## REQUIRED ACTION
The required lines are those that contain "looser"; pull them out of the data and copy them.

======== RECORDS SHOWN

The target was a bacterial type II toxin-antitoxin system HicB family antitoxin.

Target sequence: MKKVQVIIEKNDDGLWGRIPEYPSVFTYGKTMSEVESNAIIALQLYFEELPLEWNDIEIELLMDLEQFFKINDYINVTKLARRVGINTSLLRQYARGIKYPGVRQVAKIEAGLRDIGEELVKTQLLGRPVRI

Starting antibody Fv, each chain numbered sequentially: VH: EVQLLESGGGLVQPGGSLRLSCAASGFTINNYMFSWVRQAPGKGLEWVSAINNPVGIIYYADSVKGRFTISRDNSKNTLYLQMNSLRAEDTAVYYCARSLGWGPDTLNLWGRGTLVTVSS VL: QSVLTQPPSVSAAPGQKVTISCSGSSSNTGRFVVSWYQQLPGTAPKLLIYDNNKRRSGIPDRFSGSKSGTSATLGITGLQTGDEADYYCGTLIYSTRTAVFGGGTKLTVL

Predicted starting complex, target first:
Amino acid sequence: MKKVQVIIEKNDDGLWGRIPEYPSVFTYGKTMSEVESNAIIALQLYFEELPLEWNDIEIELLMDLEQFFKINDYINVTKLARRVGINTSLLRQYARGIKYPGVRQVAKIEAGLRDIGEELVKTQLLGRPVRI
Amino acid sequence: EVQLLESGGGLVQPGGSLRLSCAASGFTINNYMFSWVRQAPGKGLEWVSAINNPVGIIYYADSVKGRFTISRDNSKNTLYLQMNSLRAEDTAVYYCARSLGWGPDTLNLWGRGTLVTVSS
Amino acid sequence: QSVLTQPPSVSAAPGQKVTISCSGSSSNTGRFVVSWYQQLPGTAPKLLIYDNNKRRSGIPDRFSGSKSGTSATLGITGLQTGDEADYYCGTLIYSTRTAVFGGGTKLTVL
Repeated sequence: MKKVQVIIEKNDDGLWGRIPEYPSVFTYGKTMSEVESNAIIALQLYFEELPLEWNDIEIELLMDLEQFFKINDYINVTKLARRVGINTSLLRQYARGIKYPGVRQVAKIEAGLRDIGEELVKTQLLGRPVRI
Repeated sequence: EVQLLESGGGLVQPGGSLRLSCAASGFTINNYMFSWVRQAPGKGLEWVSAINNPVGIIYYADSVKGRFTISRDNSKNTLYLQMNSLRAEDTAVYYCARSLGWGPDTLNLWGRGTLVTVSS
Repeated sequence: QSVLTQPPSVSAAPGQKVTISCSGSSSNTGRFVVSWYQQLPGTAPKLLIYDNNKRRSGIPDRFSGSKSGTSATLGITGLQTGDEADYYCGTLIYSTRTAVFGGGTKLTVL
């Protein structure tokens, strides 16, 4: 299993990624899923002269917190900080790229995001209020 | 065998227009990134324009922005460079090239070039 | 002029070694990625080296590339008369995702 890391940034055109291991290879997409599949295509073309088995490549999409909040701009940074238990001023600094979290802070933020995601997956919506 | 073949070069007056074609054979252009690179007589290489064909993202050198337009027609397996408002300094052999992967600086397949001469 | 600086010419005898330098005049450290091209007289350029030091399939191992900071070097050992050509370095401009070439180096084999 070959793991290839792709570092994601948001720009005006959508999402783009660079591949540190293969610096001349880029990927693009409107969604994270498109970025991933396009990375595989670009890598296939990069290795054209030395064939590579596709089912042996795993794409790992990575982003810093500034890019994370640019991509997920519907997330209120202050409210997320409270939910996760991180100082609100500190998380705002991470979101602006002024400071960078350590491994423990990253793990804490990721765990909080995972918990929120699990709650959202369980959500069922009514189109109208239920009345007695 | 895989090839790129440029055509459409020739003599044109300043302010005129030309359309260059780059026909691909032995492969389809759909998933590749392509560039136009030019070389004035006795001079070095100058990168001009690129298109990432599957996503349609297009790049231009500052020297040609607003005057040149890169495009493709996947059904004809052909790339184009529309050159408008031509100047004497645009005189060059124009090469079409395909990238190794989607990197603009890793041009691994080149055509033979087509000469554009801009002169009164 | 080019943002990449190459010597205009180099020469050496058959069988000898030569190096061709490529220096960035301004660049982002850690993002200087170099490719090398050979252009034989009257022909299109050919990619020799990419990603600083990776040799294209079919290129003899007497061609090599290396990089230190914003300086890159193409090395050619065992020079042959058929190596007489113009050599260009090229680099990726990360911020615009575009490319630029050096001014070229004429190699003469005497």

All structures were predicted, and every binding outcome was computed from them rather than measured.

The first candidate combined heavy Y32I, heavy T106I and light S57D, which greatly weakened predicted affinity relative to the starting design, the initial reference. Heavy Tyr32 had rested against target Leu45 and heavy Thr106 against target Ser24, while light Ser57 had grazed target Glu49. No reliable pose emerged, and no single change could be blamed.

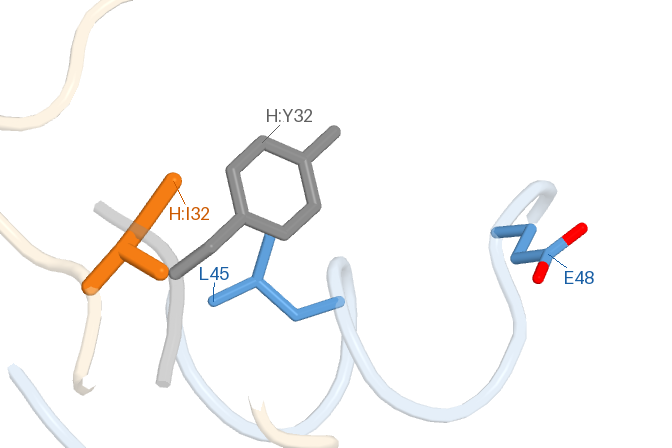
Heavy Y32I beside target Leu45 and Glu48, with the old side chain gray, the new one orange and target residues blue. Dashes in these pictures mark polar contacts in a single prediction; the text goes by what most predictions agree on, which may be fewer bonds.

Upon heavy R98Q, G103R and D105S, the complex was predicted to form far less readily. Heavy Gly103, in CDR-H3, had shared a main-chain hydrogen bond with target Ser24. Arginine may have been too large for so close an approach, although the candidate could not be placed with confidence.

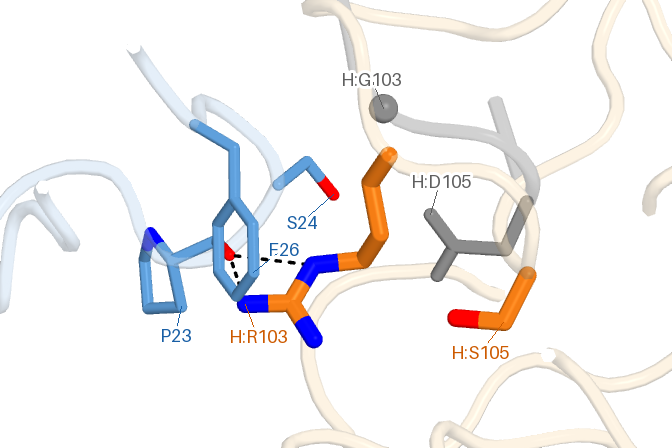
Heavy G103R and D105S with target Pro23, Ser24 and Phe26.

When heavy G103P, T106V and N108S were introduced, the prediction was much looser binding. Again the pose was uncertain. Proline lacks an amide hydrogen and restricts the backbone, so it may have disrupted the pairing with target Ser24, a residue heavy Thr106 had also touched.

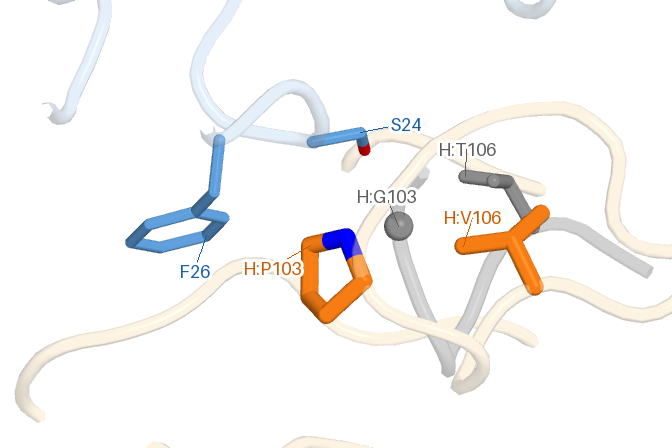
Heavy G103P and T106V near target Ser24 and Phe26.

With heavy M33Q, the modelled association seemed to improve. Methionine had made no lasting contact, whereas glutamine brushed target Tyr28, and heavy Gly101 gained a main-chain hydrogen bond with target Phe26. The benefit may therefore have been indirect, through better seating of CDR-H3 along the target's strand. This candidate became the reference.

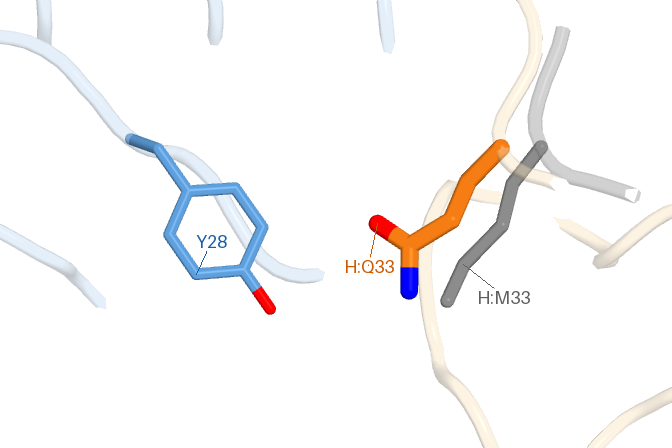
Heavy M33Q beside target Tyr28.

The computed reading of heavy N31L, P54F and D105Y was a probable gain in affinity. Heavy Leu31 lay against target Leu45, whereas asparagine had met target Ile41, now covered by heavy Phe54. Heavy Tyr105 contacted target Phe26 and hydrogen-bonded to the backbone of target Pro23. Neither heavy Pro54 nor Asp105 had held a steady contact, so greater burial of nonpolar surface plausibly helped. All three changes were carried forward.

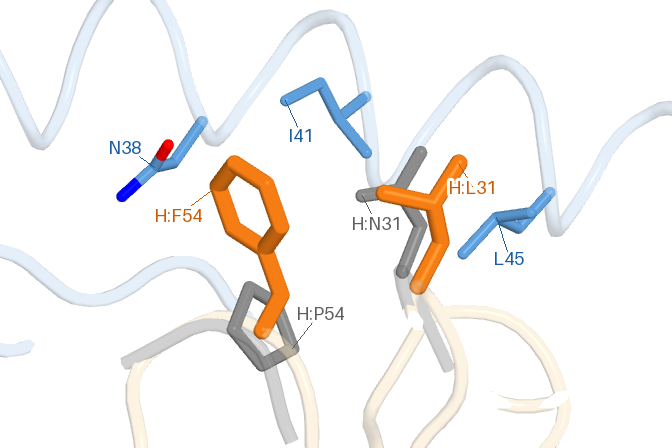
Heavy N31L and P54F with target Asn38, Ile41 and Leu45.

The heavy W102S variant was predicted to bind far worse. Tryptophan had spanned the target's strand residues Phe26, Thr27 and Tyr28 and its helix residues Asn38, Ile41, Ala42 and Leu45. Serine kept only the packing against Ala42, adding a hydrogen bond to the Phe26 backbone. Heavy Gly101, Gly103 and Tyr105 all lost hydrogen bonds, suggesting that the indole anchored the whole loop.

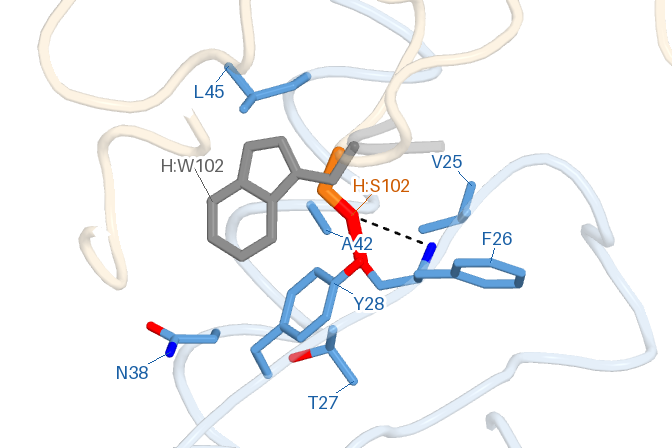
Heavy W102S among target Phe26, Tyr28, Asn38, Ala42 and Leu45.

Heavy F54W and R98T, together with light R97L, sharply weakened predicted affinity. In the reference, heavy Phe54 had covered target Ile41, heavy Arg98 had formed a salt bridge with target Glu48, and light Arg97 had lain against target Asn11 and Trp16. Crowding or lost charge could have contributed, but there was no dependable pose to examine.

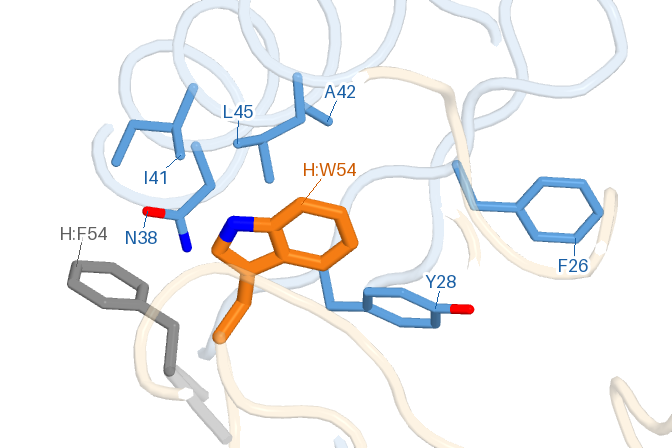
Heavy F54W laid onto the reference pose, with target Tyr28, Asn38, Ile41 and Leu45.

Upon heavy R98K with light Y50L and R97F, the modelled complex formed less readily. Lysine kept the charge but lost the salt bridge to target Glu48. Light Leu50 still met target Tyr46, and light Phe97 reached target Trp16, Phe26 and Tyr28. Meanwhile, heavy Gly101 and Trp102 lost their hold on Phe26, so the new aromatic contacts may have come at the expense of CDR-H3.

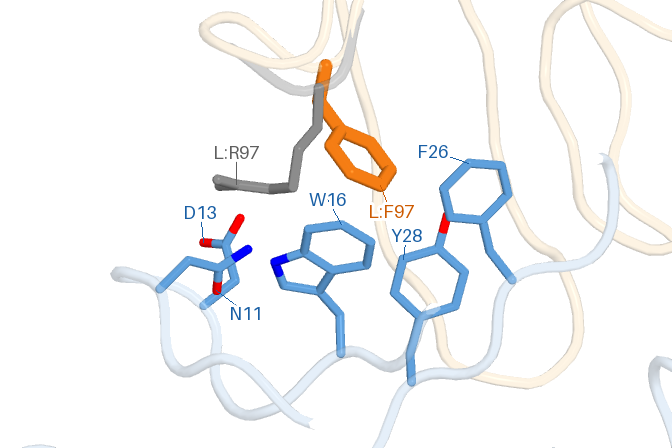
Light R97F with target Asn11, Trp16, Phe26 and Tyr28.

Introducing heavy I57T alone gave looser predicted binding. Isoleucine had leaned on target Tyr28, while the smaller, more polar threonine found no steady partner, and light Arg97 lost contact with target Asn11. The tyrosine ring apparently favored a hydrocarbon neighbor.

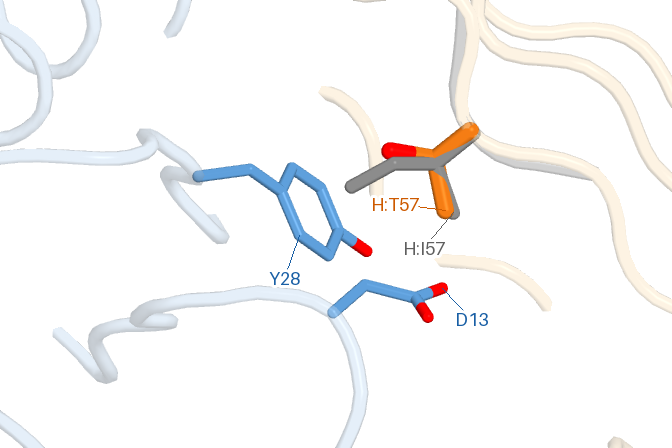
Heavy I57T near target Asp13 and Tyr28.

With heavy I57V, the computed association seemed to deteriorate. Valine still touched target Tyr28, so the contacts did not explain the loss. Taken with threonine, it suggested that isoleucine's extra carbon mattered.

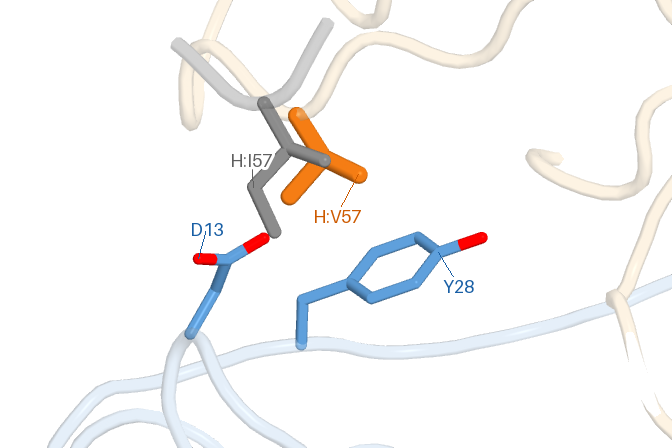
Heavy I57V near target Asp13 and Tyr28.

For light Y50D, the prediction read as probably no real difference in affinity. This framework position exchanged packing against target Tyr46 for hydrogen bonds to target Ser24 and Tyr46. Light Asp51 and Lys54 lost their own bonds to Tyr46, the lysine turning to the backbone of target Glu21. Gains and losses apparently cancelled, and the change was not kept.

================

## THE COMPLETED TASK
When heavy G103P, T106V and N108S were introduced, the prediction was much looser binding. Again the pose was uncertain. Proline lacks an amide hydrogen and restricts the backbone, so it may have disrupted the pairing with target Ser24, a residue heavy Thr106 had also touched.
Introducing heavy I57T alone gave looser predicted binding. Isoleucine had leaned on target Tyr28, while the smaller, more polar threonine found no steady partner, and light Arg97 lost contact with target Asn11. The tyrosine ring apparently favored a hydrocarbon neighbor.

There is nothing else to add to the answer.